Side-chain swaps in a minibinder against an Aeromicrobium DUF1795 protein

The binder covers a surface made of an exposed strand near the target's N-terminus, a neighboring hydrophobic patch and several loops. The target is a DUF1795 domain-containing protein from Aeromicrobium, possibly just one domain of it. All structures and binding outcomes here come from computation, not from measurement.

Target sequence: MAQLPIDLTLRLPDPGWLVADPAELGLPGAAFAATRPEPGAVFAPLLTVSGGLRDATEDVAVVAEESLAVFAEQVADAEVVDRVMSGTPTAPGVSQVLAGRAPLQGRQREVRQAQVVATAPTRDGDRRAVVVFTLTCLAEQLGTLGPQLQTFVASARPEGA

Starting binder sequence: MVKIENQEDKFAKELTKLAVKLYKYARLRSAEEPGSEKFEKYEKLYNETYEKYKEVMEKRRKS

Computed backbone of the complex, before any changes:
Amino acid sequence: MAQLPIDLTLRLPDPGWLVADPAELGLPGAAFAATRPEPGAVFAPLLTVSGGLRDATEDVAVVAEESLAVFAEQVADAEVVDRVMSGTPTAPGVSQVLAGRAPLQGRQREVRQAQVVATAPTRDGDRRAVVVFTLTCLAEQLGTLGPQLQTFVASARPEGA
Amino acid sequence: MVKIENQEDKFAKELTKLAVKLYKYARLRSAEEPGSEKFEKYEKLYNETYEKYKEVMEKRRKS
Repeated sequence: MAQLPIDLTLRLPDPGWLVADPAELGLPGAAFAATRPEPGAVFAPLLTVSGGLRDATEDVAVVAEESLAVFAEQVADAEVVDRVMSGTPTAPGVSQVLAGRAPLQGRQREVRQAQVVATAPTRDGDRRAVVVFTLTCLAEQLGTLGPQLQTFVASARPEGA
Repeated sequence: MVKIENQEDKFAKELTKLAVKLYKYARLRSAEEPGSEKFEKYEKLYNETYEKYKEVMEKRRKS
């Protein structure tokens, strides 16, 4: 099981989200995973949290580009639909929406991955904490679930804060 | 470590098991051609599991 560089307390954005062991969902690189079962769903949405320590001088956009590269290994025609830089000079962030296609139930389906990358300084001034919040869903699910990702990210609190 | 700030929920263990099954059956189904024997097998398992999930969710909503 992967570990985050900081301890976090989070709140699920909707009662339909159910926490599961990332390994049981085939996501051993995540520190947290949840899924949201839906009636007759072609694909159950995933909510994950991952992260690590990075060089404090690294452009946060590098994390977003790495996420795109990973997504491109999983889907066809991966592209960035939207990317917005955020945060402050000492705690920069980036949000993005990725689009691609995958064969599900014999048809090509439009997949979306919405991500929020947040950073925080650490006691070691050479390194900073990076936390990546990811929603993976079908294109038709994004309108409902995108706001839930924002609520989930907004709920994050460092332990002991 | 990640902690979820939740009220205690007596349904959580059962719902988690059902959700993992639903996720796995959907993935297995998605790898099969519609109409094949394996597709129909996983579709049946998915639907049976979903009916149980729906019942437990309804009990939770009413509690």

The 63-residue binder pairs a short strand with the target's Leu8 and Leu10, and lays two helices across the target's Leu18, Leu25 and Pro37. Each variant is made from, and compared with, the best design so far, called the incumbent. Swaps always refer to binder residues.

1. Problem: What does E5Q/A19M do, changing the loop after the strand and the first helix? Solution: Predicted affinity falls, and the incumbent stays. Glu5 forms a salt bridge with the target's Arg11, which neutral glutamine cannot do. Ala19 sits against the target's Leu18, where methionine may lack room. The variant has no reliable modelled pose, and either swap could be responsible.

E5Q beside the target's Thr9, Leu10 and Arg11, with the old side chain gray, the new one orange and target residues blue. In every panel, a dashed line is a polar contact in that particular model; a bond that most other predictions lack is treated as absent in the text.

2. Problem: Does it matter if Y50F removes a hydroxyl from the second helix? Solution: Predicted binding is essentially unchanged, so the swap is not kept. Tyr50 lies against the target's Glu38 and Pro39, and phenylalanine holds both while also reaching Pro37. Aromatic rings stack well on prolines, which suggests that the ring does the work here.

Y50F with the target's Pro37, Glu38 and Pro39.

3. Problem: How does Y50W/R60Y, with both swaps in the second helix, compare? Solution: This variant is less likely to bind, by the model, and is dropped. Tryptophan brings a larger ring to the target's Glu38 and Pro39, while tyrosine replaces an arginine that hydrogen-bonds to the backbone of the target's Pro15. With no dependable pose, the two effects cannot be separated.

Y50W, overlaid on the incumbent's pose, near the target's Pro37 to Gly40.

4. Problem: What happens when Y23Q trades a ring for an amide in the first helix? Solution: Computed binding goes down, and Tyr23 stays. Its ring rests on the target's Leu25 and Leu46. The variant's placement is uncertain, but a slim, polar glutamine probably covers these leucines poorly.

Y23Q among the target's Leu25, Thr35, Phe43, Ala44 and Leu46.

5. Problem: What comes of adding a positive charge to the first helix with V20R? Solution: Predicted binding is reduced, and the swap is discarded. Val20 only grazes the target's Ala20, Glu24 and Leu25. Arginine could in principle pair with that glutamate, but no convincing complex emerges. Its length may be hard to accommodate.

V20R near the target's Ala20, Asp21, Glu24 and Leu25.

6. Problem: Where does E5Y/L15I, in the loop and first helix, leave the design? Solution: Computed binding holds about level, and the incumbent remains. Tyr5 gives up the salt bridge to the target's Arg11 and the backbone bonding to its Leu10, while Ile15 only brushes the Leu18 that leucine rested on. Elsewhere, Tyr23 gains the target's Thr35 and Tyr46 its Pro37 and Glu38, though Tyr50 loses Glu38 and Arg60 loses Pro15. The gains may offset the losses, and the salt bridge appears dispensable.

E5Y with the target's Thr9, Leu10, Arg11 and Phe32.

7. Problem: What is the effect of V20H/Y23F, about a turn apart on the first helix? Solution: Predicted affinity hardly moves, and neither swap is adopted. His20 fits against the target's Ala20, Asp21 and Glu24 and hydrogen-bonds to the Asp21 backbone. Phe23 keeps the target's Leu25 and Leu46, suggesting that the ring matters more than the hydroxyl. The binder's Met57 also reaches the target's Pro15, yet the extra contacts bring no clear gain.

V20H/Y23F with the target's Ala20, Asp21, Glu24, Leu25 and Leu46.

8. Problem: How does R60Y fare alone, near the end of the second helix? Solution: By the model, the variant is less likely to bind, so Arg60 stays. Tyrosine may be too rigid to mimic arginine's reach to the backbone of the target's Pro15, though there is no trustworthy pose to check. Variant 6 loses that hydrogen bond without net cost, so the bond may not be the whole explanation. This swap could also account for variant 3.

● **What the task asks**:
In the data above, how many lines carry the string "against"? Only the number should be given.

● **Response area**:
4